寒风依旧,时间宛若静止般,点燃的香依然在风中缓慢地缩短着。
君漠霆决绝般般,再度望了眼身着大红嫁衣的上官毓琳,转身在香熄灭之前,身轻如燕般掠到另一边。抽出腰间的软剑,将绑在君奕俊身上的粗大麻绳砍断。
“父王——!”早已被吓坏的君奕俊在行动自由后,扑进君漠霆怀中。
弯身抱着儿子,君漠霆痛不欲生地闭上双眸,脸颊紧贴于君奕俊的头顶。一滴男儿泪从眼角溢出,缓缓滑落至唇角,苦涩的咸味在口中漾开。

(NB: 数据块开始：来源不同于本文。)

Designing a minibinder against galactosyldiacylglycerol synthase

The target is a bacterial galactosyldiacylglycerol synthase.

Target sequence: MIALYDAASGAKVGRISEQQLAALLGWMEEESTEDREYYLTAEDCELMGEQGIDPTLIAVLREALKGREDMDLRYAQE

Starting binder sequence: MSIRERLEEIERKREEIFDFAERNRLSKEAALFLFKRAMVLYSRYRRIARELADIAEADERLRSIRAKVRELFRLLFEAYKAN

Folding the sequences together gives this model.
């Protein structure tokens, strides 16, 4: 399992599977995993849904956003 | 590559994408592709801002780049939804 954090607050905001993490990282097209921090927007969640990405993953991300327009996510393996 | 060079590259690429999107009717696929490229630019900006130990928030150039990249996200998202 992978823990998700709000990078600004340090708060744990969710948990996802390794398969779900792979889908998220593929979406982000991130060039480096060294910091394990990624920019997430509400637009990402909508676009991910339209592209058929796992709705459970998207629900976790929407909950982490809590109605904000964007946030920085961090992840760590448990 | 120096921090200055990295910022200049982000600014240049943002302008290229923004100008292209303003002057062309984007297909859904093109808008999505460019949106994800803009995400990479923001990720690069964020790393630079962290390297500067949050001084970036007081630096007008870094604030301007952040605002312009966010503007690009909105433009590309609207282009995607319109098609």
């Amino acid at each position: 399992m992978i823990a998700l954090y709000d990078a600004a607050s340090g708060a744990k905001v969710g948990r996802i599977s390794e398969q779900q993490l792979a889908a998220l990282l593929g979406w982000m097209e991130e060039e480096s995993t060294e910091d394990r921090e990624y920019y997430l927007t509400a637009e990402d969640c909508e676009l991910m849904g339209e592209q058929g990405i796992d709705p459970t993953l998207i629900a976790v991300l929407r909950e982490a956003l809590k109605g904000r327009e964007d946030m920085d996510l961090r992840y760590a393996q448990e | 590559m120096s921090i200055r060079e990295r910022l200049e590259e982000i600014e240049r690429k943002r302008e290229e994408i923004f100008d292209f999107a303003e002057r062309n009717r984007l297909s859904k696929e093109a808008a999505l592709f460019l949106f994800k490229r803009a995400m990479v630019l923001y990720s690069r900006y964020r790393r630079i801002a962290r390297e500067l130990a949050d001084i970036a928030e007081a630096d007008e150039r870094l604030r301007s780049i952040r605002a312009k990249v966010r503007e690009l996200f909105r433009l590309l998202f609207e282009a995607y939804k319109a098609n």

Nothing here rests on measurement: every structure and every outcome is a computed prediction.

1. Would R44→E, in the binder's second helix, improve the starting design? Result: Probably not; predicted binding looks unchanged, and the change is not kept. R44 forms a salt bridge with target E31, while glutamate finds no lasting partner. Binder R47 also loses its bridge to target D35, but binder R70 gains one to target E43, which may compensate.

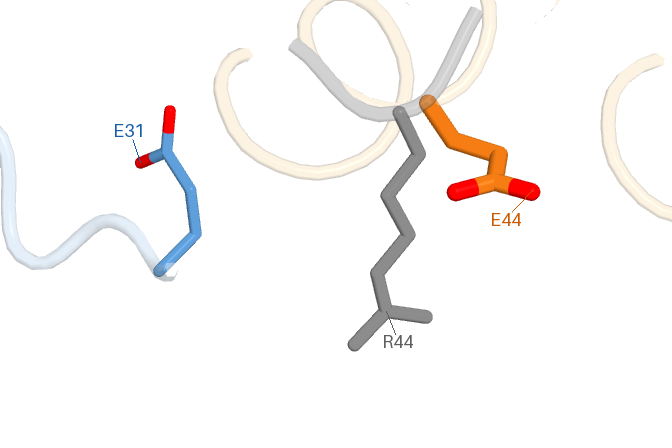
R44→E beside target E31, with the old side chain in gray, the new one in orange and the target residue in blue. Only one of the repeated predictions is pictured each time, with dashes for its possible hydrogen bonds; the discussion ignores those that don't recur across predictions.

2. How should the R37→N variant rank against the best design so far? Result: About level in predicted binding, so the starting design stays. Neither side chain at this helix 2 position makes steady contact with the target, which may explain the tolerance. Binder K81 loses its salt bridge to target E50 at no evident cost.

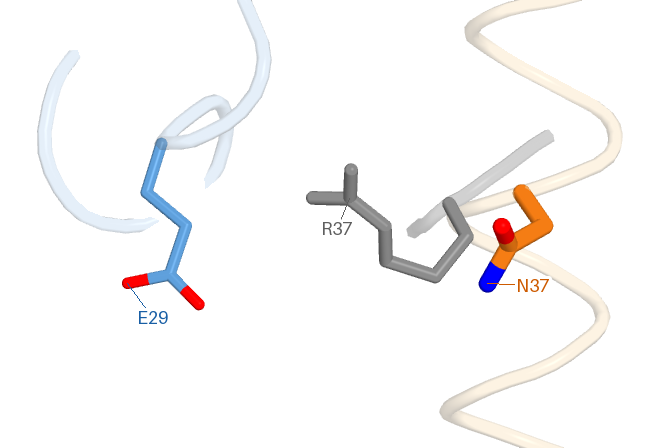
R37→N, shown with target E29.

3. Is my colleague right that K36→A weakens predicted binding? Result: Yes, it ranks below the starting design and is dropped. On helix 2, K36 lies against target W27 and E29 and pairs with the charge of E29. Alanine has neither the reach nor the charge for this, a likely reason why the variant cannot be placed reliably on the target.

“放箭!”君非睿嗜血地望着父子相拥的两人,残忍地对着潜伏在城楼上的弓箭手下令。
“不——!”君奕俊双眼突地瞪大,惊恐地望着对面的上官毓琳。
不——!不要!母妃死了,父王怎么办?他怎么办?
君奕俊不断地在挣所着,然而身子去被君漠霆死死地抱着,怎么也挣脱不了。
“父王,救娘亲!快去救娘亲!娘亲就是母妃呀!娘亲和母妃根本就是同一个人来的,你为什么不去救母妃……为什么……”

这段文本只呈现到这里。